▸ **HOW TO COMPLETE THIS TASK**
Copy each line of the records that holds the string "although".
┌─ EXTRACTED RECORDS
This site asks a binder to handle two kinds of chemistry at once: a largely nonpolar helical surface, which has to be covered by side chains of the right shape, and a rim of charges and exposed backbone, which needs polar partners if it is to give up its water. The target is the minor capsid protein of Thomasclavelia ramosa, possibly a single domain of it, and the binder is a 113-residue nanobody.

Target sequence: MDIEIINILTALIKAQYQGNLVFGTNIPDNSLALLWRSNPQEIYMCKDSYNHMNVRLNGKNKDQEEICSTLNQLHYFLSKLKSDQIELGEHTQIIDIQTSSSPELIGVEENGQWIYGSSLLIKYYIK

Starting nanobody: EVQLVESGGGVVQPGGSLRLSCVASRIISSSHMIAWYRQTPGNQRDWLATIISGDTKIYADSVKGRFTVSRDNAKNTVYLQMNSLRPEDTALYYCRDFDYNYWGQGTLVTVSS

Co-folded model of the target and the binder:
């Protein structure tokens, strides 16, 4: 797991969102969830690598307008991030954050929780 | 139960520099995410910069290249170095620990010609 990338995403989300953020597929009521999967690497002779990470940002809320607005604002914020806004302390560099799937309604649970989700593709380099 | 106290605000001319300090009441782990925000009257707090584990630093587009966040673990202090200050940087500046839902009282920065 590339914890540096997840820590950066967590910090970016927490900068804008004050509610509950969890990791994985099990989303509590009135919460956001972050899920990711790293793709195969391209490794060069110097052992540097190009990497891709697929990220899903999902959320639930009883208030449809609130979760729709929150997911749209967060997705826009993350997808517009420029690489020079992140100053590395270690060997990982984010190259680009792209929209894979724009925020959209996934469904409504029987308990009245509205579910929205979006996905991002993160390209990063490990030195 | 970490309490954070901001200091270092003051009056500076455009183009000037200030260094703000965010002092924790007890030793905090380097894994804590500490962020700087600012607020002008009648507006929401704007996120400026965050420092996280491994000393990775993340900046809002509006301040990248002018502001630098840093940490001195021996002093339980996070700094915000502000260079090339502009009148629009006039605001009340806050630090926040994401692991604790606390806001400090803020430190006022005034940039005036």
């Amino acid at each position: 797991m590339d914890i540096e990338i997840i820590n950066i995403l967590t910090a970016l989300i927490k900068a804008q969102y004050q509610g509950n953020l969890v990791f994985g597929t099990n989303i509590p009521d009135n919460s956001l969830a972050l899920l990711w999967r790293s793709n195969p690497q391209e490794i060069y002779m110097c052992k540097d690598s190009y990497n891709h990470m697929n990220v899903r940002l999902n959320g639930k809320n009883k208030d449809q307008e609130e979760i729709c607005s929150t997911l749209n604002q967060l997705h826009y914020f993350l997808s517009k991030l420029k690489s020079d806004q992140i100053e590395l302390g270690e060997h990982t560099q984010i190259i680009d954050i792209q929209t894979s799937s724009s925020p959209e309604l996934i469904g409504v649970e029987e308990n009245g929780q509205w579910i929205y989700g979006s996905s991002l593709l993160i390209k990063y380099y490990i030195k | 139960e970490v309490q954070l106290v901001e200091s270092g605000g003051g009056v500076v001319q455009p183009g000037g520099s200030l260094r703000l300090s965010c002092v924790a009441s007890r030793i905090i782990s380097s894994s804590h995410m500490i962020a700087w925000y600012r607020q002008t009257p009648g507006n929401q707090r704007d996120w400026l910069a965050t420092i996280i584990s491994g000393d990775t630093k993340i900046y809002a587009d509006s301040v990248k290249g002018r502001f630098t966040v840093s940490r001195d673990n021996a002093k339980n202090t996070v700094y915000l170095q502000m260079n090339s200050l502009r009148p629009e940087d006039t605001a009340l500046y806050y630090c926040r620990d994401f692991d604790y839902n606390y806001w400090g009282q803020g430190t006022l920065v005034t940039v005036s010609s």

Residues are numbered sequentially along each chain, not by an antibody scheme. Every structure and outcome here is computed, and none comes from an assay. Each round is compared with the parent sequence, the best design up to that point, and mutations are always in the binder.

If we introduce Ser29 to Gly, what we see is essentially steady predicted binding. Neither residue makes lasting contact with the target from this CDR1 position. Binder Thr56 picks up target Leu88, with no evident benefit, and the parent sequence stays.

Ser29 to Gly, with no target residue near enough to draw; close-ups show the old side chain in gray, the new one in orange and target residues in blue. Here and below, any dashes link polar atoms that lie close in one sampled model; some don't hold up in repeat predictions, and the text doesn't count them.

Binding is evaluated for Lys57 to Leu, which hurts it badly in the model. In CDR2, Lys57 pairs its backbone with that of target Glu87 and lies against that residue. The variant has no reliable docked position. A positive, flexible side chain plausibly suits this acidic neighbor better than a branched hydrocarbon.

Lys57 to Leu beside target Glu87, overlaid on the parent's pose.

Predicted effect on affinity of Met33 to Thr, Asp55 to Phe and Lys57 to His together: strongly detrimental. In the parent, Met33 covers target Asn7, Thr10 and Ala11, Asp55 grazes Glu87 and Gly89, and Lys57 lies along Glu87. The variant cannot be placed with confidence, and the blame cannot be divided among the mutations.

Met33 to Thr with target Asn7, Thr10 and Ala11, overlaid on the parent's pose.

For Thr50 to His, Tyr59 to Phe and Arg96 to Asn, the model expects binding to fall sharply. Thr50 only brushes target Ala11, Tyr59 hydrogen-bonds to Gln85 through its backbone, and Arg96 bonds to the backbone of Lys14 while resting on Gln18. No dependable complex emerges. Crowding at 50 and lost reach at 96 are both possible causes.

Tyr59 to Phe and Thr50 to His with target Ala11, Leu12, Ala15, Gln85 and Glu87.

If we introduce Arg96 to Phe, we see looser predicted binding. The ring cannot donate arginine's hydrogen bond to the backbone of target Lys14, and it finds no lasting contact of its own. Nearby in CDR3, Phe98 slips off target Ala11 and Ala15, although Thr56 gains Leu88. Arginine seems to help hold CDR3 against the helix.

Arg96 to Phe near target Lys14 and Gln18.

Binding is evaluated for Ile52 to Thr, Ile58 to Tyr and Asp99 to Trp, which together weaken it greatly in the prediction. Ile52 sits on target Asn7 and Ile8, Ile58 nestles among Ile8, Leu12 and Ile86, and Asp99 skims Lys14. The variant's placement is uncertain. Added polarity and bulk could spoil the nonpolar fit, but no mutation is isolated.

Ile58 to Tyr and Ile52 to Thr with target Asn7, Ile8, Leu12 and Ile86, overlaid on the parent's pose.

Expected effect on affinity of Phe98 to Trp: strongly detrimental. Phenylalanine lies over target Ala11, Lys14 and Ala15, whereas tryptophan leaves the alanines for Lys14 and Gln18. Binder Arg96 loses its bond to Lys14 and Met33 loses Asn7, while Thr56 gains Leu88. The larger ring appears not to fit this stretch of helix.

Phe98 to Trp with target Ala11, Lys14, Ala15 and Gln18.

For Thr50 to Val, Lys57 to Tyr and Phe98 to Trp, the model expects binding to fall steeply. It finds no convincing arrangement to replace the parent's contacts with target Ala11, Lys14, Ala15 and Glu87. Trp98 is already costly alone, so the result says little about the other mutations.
└─
┌─ EXTRACTED RECORDS
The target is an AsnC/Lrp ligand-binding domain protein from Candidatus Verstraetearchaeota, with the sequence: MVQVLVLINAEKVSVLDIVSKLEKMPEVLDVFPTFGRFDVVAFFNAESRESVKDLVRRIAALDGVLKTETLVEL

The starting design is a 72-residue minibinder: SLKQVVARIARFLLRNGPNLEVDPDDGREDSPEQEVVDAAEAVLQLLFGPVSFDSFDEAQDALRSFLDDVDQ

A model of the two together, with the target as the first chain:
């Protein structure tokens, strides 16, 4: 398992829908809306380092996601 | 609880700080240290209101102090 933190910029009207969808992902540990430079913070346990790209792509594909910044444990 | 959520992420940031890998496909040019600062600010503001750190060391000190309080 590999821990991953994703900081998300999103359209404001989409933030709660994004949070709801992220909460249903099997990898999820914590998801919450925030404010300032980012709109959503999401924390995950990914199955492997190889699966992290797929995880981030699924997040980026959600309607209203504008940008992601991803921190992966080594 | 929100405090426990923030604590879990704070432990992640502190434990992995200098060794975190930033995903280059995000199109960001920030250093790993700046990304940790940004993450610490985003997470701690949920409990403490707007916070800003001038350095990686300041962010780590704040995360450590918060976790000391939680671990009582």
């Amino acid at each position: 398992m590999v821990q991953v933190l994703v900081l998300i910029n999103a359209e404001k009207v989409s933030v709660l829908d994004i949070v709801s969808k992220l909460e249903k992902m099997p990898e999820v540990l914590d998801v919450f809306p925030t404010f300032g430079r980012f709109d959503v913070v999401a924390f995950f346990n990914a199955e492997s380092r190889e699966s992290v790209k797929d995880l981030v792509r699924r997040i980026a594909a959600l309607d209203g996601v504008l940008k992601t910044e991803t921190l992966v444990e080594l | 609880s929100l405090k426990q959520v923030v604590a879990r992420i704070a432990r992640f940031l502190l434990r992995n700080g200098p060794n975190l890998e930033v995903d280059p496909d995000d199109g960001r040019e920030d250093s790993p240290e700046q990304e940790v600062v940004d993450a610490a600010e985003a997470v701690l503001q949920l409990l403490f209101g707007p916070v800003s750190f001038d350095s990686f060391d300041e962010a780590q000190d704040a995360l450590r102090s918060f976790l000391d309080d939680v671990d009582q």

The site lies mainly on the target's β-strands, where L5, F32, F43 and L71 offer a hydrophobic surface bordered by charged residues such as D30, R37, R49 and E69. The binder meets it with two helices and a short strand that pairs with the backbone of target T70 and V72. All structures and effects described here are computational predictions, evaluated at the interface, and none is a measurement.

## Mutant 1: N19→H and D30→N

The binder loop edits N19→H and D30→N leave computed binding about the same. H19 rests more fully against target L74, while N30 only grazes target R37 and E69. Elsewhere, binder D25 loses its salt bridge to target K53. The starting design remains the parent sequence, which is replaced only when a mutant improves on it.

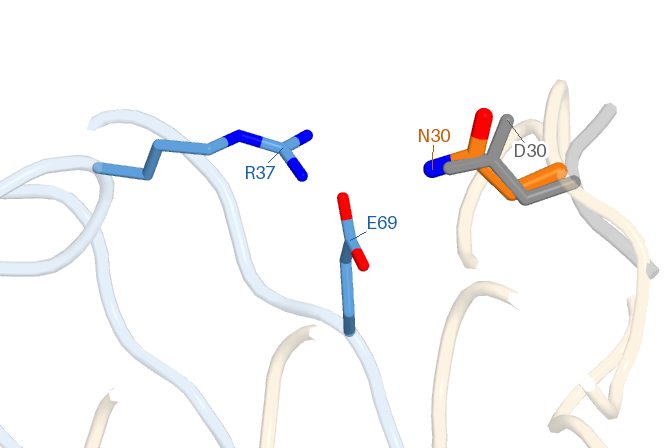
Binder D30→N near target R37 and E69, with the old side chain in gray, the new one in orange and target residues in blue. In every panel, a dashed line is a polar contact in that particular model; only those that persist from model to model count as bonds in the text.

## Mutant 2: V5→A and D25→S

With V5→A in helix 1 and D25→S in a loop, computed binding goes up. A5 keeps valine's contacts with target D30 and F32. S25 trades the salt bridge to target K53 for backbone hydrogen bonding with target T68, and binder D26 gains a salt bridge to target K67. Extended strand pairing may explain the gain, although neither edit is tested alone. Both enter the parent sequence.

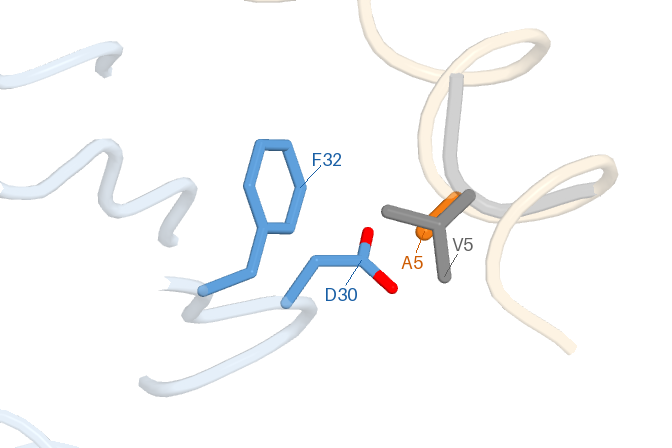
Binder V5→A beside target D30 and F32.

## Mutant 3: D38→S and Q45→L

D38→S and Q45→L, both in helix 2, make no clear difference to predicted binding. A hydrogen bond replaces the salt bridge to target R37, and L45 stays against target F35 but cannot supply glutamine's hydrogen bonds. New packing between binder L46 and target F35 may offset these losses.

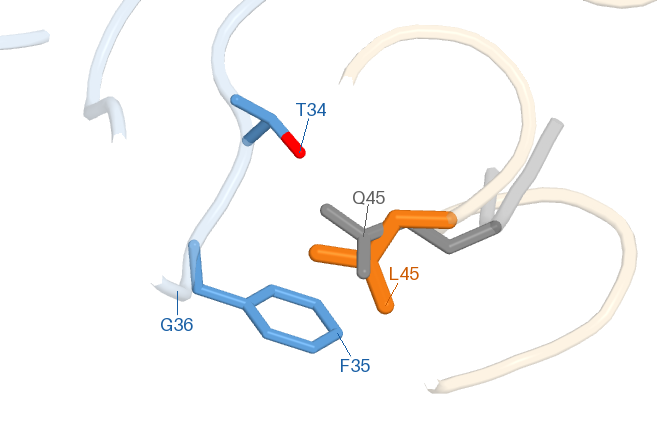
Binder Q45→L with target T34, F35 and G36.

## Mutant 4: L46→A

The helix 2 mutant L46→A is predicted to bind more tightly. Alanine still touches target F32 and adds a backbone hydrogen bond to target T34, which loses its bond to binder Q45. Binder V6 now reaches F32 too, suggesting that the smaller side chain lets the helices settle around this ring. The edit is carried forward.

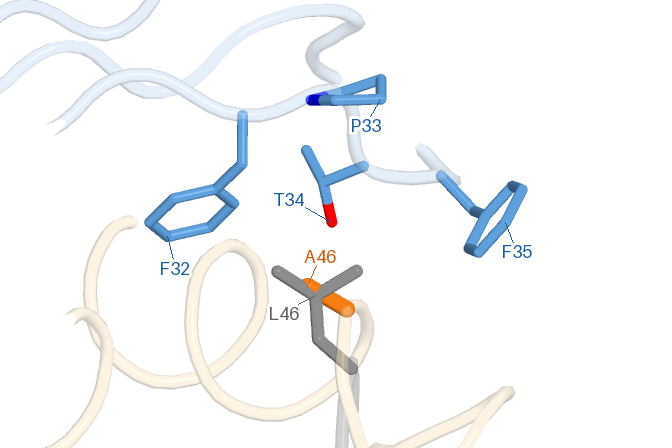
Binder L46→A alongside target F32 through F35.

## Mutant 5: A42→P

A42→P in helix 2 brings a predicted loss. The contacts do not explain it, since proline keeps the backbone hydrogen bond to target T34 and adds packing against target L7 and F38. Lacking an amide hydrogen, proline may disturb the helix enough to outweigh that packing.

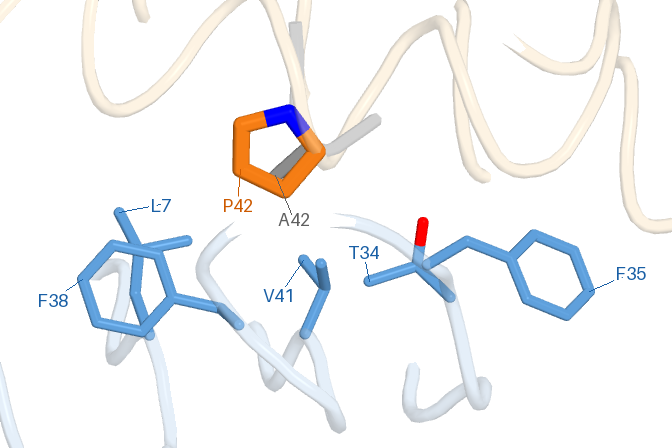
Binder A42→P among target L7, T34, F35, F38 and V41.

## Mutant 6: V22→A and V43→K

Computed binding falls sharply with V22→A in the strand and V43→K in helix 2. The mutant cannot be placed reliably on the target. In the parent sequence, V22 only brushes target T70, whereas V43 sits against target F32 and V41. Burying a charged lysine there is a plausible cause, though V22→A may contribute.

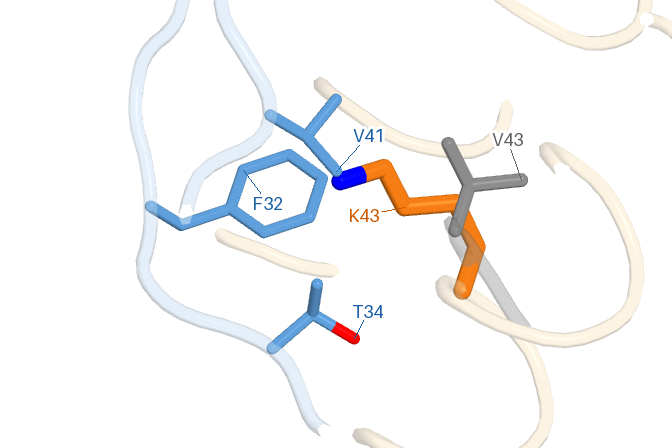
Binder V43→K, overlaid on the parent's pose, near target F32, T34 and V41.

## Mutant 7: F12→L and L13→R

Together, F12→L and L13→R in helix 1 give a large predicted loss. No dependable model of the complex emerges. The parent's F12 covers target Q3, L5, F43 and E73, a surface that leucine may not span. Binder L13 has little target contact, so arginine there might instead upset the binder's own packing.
└─
▸ **SOLUTION**
If we introduce Arg96 to Phe, we see looser predicted binding. The ring cannot donate arginine's hydrogen bond to the backbone of target Lys14, and it finds no lasting contact of its own. Nearby in CDR3, Phe98 slips off target Ala11 and Ala15, although Thr56 gains Leu88. Arginine seems to help hold CDR3 against the helix.
With V5→A in helix 1 and D25→S in a loop, computed binding goes up. A5 keeps valine's contacts with target D30 and F32. S25 trades the salt bridge to target K53 for backbone hydrogen bonding with target T68, and binder D26 gains a salt bridge to target K67. Extended strand pairing may explain the gain, although neither edit is tested alone. Both enter the parent sequence.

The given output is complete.